Exercise goal. Show each line of the data below in which "active" occurs.

Records supplied.
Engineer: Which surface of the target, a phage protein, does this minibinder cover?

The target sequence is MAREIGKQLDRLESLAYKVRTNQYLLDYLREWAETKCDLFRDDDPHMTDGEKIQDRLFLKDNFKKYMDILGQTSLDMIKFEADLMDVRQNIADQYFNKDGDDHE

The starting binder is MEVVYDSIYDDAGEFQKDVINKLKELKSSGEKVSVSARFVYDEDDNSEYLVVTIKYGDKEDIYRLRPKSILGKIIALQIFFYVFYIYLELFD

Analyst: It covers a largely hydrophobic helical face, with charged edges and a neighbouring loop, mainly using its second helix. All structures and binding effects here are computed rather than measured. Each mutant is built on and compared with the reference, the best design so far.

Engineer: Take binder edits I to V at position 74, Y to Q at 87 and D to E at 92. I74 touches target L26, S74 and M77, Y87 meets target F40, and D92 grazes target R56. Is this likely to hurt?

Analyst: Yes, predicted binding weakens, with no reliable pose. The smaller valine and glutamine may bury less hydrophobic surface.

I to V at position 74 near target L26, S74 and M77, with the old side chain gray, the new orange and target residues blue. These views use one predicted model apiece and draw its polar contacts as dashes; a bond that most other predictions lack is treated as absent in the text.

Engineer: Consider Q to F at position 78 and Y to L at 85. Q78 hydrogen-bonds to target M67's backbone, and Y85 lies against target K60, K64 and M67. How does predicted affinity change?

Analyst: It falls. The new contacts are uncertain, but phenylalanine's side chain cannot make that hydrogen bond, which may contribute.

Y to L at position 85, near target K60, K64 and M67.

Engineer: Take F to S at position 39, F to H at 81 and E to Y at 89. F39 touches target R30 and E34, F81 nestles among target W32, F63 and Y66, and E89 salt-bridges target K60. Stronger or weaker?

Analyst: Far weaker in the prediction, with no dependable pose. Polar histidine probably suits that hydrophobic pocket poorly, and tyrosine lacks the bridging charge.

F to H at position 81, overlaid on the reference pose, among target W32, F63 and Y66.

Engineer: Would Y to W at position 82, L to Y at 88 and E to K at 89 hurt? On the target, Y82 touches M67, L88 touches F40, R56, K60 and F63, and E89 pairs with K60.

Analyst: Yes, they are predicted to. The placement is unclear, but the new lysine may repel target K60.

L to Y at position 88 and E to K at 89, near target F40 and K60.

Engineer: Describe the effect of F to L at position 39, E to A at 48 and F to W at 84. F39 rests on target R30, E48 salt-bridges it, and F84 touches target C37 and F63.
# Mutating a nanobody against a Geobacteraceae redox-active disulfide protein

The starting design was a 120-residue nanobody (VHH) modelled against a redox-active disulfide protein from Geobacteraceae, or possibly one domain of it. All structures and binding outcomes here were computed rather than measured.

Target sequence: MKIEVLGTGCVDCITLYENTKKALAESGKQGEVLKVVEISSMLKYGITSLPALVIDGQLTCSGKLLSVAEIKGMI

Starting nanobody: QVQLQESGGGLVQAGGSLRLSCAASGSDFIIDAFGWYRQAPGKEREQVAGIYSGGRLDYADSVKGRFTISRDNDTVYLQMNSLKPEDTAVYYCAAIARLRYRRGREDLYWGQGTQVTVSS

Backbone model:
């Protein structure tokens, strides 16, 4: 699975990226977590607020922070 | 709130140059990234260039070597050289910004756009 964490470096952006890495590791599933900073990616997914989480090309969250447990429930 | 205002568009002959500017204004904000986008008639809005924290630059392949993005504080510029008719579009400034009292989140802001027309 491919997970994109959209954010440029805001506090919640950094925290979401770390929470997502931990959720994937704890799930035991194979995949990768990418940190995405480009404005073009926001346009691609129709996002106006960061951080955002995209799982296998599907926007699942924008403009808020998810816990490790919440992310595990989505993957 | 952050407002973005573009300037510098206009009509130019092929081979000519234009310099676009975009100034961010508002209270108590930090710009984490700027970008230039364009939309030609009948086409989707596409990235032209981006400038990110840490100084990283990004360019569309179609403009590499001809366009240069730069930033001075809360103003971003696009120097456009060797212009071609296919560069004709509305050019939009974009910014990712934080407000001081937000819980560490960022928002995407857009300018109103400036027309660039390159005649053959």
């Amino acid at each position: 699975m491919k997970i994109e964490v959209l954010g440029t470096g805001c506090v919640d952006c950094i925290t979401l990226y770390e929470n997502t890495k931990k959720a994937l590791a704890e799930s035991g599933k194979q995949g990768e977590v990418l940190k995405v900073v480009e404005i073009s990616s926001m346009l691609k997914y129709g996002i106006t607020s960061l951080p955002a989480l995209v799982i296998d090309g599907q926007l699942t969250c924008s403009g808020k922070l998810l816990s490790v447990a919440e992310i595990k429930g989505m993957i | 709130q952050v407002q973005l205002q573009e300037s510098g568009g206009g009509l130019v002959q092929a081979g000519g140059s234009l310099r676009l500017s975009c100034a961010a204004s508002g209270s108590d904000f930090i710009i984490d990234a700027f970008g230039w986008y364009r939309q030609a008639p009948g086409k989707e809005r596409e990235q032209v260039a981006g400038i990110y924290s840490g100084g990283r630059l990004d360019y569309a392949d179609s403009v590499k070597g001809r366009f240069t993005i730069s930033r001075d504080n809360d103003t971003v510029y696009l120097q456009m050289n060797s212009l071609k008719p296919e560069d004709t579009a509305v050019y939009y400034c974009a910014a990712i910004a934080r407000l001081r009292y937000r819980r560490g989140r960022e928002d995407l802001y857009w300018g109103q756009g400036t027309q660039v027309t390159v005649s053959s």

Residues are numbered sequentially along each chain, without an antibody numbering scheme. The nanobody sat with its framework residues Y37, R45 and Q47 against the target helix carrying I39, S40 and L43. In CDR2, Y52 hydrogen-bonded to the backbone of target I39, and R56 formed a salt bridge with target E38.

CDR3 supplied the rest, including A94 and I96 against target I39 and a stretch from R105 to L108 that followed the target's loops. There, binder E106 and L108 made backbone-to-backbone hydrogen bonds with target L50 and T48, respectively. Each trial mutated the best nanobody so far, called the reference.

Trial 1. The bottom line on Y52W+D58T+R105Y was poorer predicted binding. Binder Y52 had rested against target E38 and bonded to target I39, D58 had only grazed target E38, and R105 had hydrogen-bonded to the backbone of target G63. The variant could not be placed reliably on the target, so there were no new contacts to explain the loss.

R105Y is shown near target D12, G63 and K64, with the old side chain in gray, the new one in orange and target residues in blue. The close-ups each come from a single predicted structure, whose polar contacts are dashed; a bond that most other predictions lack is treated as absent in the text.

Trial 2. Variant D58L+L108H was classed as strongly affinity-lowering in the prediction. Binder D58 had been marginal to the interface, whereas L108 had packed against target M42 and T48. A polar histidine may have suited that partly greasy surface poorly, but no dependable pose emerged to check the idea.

Problem solution.
# Mutating a nanobody against a Geobacteraceae redox-active disulfide protein
The starting design was a 120-residue nanobody (VHH) modelled against a redox-active disulfide protein from Geobacteraceae, or possibly one domain of it. All structures and binding outcomes here were computed rather than measured.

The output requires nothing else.